Work required ▸
Only what runs from the line with "2. HC Y52H replaces" to the end of the data should appear in the answer, exactly as written and without pictures.

Data extract ▸
- - - - - - -
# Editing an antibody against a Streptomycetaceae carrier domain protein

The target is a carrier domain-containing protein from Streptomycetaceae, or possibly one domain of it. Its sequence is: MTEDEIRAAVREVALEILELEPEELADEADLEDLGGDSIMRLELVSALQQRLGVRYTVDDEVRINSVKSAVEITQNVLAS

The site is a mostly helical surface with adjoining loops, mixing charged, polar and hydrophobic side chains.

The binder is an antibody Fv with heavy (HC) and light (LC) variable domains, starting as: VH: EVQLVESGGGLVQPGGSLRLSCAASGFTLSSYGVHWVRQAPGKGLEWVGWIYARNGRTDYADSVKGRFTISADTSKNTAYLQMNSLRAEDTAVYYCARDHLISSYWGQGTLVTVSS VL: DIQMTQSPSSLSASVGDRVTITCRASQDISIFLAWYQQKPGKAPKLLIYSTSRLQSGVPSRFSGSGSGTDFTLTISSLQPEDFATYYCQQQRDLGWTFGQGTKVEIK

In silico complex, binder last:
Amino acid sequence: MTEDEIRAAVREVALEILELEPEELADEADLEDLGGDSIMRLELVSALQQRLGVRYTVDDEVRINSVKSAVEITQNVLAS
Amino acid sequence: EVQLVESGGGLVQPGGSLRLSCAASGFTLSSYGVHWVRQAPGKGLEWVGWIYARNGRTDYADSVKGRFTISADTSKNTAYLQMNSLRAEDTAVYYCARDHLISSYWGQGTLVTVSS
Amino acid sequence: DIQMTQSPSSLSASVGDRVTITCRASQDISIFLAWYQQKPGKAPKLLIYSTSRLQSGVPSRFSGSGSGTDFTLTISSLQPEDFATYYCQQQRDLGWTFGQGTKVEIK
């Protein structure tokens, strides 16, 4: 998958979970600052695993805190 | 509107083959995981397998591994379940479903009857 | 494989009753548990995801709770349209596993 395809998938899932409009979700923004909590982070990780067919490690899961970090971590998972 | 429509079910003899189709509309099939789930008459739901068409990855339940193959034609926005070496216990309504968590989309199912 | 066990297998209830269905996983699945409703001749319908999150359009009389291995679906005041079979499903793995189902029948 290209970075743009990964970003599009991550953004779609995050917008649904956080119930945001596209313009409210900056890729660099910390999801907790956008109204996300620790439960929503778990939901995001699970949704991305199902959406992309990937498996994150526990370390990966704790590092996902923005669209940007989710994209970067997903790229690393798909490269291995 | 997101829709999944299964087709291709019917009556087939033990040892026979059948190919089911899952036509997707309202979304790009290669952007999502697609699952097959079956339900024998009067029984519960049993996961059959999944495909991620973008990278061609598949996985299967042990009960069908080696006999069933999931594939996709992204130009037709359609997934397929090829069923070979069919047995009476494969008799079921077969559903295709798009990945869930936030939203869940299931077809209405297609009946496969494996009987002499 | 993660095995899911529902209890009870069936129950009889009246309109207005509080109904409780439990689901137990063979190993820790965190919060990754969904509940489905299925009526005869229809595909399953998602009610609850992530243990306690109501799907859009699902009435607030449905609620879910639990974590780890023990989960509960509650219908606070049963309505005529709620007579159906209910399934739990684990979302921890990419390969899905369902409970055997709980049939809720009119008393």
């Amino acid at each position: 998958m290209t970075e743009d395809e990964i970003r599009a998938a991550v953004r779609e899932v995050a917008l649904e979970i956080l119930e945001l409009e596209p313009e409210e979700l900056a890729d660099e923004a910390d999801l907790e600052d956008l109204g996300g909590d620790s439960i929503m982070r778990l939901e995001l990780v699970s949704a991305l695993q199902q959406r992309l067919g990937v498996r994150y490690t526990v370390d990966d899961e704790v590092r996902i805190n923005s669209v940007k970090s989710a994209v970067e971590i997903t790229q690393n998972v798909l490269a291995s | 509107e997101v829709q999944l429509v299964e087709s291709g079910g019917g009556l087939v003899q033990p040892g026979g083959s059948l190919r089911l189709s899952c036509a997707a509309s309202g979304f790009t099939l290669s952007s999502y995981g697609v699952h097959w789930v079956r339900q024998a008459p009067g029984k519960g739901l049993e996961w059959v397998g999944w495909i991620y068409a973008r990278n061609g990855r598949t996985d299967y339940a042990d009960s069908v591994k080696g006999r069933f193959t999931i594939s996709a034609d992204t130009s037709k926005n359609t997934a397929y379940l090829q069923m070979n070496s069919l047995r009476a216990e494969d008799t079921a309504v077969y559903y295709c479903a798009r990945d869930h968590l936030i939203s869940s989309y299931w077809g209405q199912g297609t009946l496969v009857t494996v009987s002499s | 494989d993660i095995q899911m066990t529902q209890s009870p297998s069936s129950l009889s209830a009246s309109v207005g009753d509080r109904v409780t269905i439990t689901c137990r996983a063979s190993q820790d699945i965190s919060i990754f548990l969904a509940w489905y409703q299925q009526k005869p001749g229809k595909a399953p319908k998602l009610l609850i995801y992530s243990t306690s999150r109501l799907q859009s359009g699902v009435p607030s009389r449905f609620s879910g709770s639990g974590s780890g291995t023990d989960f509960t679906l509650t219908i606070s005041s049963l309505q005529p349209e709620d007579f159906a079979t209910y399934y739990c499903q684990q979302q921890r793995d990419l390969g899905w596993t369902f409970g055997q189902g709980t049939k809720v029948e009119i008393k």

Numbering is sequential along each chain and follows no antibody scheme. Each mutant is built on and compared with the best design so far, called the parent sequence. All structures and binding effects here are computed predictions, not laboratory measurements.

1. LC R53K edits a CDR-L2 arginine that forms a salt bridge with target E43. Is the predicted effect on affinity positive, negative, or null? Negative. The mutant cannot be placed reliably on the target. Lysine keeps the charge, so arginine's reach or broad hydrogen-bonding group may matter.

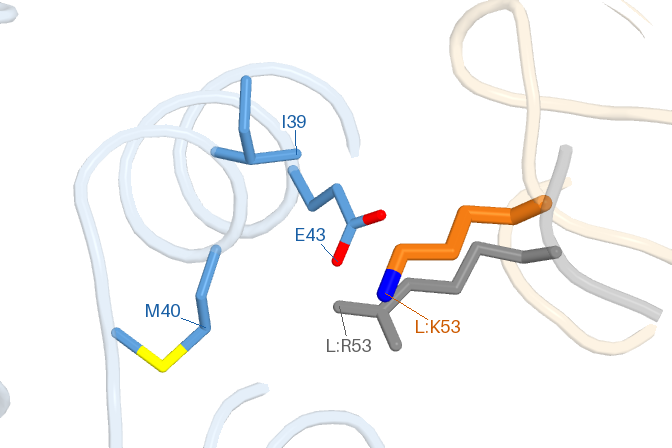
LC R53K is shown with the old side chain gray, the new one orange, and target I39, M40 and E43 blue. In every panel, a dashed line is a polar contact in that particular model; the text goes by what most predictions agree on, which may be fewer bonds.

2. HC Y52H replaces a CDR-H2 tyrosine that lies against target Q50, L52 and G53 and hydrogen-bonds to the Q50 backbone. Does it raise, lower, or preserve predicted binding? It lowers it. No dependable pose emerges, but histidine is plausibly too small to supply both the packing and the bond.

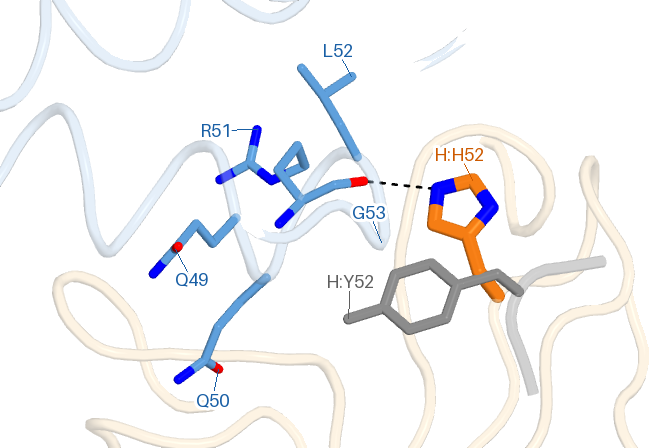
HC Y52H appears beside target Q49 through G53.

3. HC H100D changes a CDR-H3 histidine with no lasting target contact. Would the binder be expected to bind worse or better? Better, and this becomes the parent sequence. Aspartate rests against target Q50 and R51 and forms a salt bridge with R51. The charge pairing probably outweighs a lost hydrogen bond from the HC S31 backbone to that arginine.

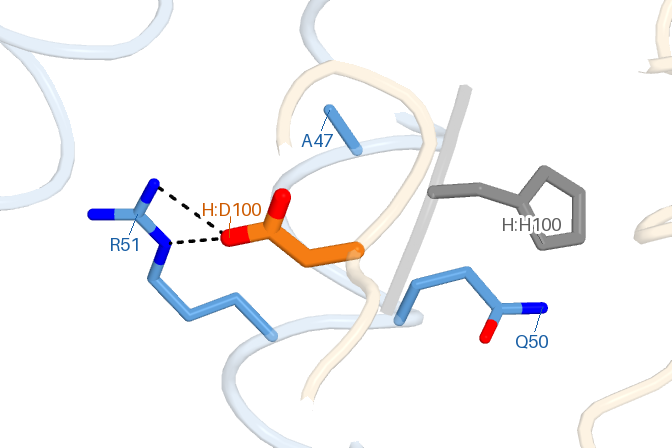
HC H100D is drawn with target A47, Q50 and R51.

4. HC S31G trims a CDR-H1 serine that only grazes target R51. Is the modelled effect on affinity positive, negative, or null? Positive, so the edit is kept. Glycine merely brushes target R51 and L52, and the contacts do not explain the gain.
- - - - - - -
Solved problem ▸
2. HC Y52H replaces a CDR-H2 tyrosine that lies against target Q50, L52 and G53 and hydrogen-bonds to the Q50 backbone. Does it raise, lower, or preserve predicted binding? It lowers it. No dependable pose emerges, but histidine is plausibly too small to supply both the packing and the bond.

HC Y52H appears beside target Q49 through G53.

3. HC H100D changes a CDR-H3 histidine with no lasting target contact. Would the binder be expected to bind worse or better? Better, and this becomes the parent sequence. Aspartate rests against target Q50 and R51 and forms a salt bridge with R51. The charge pairing probably outweighs a lost hydrogen bond from the HC S31 backbone to that arginine.

HC H100D is drawn with target A47, Q50 and R51.

4. HC S31G trims a CDR-H1 serine that only grazes target R51. Is the modelled effect on affinity positive, negative, or null? Positive, so the edit is kept. Glycine merely brushes target R51 and L52, and the contacts do not explain the gain.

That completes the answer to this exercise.